I have a signal composite of 500Hz, 1700Hz and 2500Hz signal. Sampling rate is 48K and number of data is of 1 s that is 48K too.

I need to increase the 1700Hz frequency to 1700.50Hz without changing amplitude and phase.

How can I achieve this ?

Signal -> FFT -> [Process] -> IFFT -> Signal

What could be the Process to achieve the frequency?

Any help will be higly appreciated?

[ - ] I have some of the same questions.  Taking a stab at what you want, though...
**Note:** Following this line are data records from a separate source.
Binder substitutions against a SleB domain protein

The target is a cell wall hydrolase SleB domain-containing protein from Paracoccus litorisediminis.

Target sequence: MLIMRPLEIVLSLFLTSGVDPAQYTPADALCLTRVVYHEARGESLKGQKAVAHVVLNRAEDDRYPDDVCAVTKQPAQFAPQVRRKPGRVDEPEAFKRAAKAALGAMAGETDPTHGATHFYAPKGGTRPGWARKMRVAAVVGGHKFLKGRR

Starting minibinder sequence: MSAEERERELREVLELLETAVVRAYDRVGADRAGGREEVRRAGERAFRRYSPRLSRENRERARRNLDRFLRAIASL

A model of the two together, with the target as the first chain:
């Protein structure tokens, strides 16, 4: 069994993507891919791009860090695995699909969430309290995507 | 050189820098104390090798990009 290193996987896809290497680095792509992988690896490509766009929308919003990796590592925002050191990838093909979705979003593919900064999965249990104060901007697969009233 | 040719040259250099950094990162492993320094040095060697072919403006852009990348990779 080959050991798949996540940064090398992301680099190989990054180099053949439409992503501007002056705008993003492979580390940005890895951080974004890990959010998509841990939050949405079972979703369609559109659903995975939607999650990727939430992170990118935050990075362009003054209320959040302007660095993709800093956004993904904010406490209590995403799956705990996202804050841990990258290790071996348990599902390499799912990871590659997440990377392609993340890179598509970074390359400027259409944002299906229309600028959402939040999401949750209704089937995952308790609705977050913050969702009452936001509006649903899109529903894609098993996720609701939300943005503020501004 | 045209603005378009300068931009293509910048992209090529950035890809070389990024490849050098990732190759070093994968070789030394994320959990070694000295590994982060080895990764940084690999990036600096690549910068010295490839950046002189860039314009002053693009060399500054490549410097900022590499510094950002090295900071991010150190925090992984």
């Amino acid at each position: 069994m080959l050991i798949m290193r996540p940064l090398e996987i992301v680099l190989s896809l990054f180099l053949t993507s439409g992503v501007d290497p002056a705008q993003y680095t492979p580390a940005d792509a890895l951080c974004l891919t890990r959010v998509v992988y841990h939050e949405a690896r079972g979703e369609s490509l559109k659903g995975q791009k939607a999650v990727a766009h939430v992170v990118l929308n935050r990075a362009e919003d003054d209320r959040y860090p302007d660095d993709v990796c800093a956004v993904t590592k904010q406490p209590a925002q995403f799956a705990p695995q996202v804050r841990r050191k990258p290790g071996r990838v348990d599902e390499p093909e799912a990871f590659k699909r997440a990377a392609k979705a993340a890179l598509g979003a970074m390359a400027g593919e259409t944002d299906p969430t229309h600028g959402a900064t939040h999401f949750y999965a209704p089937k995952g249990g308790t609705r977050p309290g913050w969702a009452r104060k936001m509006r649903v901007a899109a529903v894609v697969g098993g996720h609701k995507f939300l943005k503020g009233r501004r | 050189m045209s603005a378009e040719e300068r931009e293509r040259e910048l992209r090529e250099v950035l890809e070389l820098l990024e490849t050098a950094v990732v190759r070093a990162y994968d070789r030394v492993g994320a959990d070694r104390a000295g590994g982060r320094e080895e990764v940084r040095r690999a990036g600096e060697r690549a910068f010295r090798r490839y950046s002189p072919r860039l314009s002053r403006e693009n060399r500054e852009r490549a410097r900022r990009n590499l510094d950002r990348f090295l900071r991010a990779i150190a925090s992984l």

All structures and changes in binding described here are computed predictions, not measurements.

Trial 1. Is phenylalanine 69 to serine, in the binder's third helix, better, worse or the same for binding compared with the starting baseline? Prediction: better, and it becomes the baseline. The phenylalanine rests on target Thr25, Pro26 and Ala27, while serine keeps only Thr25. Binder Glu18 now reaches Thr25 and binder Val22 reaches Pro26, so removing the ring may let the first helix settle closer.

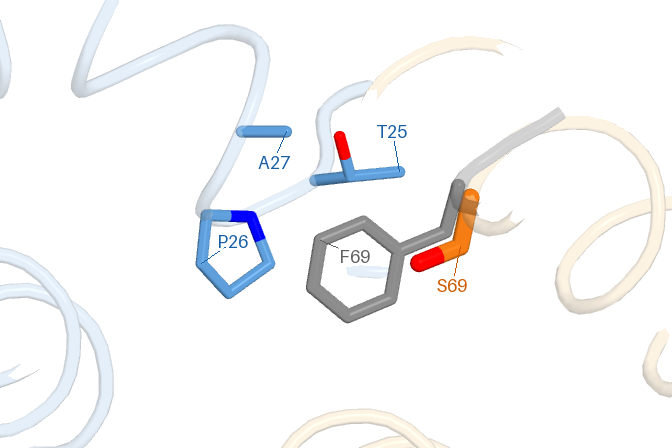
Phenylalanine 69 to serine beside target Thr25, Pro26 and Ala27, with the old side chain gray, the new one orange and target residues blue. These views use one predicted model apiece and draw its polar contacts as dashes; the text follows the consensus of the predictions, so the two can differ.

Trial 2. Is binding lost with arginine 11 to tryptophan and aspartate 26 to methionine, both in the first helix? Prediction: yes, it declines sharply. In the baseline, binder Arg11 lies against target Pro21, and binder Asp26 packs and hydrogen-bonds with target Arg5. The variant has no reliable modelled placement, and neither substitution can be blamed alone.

I would probably window the data to reduce spreading and take a 192000 point fft.  Then, I'd grab the +/- 20 bins surrounding the peak corresponding to the 1700Hz (centered at 6800) and shift the entire block two bins to the right. Then I'd grab the +/- 20 bins surrounding its mirrored counterpart (centered at 185200) and shift them two bins to the left.  You'll have two redundant fft entries on each side leftover from your copy, but they are 20 bins away from anything of interest.  Then, take the inverse fft and the real part of the first 48000 complex values that get spit out may be what you are looking for.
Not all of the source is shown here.